Personal information
- Full name: Cristian David Duma
- Date of birth: 15 July 1996 (age 29)
- Place of birth: Pergamino, Argentina
- Height: 1.85 m (6 ft 1 in)
- Position: Forward

Team information
- Current team: Provincial Ovalle
- Number: 29

Youth career
- Douglas Haig

Senior career*
- Years: Team / Apps / (Gls)
- 2017–2019: Douglas Haig / 38 / (8)
- 2019–2020: Nacional / 0 / (0)
- 2020: Salamanca UDS / 1 / (0)
- 2021: Deportes Santa Cruz / 19 / (8)
- 2022: Deportes Iquique / 15 / (1)
- 2022: Sol de América / 15 / (4)
- 2023: Cumbayá / 9 / (0)
- 2024: Deportes Santa Cruz / 10 / (1)
- 2025: Deportes Linares / 21 / (21)
- 2026–: Provincial Ovalle / 0 / (0)

= Cristian Duma =

Argentine footballer

Cristian David Duma (born 15 July 1996) is an Argentine footballer who plays as a forward for Chilean club Provincial Ovalle.

==Career==

Duma started his career with Argentine second division side Douglas Haig, where he made 46 appearances and scored 14 goals.

Duma was the top scorer of the 2018–19 Copa Argentina with 4 goals.

In 2019, he signed for Nacional, one of the most successful clubs in Uruguay.
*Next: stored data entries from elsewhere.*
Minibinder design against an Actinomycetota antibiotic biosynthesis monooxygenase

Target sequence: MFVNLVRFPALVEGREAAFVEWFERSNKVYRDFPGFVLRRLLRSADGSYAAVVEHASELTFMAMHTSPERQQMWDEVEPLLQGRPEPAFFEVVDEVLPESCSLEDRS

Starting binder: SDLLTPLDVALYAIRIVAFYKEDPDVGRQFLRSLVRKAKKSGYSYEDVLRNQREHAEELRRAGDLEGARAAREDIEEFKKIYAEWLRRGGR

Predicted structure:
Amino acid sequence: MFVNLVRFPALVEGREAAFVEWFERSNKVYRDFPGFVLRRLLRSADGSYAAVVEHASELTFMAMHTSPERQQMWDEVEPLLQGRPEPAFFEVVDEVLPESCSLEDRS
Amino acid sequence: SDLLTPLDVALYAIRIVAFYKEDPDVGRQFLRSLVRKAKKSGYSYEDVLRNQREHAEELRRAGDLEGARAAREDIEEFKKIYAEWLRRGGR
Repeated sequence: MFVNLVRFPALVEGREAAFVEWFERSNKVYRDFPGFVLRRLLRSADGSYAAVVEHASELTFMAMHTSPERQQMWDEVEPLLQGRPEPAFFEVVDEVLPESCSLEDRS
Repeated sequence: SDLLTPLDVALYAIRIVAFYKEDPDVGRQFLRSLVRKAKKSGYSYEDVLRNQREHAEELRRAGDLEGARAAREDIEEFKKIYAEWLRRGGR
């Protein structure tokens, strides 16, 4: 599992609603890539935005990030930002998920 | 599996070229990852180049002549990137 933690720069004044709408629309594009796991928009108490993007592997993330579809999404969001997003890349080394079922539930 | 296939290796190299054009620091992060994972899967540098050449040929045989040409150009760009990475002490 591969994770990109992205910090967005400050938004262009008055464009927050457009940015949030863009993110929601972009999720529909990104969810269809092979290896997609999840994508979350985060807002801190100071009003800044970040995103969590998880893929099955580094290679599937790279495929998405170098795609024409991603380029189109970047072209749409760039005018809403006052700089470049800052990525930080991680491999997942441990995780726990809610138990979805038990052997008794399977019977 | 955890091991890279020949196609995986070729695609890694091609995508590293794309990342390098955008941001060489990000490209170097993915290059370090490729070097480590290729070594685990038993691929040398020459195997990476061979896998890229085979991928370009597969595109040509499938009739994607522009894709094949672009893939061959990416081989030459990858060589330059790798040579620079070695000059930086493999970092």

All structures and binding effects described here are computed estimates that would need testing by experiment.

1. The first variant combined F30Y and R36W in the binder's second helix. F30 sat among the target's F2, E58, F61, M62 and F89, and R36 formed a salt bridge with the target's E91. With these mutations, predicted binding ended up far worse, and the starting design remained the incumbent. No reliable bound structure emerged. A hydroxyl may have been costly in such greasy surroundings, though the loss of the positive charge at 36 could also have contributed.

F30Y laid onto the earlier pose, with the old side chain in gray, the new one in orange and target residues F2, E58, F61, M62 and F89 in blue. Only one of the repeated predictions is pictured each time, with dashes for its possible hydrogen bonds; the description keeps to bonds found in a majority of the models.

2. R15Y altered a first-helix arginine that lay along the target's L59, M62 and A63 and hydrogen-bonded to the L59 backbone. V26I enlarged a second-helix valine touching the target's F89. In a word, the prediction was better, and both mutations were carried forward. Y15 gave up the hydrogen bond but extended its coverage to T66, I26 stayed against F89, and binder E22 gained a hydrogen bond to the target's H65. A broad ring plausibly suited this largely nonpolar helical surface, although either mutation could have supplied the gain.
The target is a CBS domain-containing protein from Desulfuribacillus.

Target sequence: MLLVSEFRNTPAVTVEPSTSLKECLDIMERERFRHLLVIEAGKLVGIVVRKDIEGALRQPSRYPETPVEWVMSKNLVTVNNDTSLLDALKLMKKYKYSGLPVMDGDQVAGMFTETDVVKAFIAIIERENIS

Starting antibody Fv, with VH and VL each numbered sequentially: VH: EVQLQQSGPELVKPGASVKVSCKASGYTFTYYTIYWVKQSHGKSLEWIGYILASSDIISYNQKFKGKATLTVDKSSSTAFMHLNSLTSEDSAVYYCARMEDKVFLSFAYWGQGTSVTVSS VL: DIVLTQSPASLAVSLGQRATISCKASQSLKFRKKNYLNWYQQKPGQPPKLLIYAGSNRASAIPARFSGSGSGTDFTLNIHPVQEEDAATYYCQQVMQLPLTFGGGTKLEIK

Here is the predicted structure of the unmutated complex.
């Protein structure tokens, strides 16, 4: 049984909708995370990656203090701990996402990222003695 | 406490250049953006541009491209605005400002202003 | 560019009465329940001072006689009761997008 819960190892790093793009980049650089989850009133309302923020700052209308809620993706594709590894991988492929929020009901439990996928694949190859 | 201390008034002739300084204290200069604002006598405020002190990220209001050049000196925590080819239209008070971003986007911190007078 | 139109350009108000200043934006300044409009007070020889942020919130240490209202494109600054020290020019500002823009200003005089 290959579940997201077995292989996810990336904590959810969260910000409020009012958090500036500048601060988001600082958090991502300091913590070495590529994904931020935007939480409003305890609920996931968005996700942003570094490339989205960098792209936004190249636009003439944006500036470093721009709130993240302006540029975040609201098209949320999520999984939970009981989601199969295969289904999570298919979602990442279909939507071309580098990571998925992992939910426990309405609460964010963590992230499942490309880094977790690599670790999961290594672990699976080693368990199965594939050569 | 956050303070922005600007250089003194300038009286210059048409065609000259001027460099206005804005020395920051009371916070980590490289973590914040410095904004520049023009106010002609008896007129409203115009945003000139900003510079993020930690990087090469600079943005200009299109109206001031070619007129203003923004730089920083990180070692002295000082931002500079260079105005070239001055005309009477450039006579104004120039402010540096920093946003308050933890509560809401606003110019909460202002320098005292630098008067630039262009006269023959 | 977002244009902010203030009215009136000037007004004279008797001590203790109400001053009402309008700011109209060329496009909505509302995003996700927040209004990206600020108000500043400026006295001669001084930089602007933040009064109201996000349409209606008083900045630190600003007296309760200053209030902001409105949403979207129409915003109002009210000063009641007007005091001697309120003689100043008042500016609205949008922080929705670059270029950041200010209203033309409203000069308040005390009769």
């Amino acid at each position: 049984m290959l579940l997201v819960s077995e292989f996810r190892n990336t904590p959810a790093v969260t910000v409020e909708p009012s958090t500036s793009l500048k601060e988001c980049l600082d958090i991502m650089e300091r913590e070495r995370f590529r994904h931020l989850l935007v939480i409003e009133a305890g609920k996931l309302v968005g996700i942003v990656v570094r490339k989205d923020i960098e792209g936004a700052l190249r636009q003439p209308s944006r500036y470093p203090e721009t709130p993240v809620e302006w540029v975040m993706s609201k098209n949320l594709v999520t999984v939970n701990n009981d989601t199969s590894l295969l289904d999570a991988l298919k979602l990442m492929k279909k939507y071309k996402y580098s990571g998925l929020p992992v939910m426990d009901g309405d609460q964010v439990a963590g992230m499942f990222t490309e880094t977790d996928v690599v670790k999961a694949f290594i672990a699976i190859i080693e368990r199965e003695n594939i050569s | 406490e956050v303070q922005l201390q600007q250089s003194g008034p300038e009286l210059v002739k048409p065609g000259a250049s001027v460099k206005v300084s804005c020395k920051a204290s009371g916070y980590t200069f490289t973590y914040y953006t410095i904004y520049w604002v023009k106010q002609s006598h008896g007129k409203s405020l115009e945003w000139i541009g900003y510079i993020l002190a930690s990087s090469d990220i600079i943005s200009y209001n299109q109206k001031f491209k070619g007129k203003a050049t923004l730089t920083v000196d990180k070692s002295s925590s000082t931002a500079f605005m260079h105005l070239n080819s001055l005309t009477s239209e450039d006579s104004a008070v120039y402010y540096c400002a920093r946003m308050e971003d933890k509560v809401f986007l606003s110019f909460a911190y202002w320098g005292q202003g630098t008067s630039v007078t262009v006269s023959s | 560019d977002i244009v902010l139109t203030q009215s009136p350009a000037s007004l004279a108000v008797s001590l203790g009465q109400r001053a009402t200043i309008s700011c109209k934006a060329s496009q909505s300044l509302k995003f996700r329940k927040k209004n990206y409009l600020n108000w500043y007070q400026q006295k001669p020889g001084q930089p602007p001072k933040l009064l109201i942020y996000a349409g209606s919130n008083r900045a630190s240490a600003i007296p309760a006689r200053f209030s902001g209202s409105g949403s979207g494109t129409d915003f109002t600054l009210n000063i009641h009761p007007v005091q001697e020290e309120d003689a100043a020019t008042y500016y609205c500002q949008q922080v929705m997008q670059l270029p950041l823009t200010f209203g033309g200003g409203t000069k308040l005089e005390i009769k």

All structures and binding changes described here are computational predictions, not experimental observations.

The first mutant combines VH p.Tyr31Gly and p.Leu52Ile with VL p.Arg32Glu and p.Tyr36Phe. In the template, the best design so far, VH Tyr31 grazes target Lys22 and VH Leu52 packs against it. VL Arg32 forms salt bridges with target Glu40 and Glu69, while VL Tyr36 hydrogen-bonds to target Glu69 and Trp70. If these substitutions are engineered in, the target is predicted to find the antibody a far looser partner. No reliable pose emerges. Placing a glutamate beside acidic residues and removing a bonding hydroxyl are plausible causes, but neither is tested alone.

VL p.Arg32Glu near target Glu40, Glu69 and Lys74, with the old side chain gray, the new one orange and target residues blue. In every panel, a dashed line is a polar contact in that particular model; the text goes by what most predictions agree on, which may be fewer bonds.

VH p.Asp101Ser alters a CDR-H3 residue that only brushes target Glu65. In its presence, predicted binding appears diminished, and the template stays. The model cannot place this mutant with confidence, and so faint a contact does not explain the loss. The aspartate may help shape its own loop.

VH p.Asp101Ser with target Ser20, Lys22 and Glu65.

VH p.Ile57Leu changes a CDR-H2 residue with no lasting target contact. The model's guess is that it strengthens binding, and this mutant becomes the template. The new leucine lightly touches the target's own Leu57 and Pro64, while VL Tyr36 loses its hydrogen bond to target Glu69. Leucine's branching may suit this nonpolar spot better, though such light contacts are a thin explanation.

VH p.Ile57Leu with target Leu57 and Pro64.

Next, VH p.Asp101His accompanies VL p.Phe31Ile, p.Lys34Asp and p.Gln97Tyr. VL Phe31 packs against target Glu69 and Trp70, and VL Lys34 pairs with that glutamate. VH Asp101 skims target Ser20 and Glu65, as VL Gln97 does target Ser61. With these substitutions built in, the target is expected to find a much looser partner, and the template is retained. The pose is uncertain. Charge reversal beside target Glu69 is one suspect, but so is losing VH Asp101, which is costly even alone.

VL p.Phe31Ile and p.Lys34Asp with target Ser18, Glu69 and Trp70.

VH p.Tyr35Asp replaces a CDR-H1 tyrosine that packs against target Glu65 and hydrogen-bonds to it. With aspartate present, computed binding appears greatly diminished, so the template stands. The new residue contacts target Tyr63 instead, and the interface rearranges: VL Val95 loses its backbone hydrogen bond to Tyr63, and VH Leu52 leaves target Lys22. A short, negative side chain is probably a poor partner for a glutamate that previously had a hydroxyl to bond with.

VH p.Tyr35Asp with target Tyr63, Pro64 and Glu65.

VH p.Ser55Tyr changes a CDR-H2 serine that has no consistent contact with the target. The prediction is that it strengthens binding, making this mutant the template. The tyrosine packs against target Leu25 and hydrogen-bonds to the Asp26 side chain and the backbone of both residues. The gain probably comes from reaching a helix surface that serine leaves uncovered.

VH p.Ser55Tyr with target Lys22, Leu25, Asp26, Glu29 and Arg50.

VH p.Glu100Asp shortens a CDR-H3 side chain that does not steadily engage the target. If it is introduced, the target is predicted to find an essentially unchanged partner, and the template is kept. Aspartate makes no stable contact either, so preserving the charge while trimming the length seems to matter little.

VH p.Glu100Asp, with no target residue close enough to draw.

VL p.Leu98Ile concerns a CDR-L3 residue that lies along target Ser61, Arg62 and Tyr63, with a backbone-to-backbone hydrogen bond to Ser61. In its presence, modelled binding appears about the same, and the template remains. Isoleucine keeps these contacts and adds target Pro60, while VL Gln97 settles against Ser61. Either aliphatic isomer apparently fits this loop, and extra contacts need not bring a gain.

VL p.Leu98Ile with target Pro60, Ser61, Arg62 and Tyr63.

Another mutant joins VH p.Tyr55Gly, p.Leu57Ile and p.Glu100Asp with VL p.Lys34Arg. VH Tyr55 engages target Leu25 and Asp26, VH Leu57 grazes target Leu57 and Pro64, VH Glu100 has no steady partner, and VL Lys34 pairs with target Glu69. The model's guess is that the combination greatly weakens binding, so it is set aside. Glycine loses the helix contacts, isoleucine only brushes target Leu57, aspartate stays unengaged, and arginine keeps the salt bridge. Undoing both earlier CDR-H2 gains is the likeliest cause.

In 2020, he signed for Spanish third division team Salamanca UDS.

Before the 2021 season, Duma signed for Deportes Santa Cruz in the Primera B de Chile. On first half 2022, he played for Deportes Iquique in the same division.

In February 2026, Duma joined Provincial Ovalle from Deportes Linares.

==Personal life==
He is the cousin of the footballer Juan Ignacio Duma.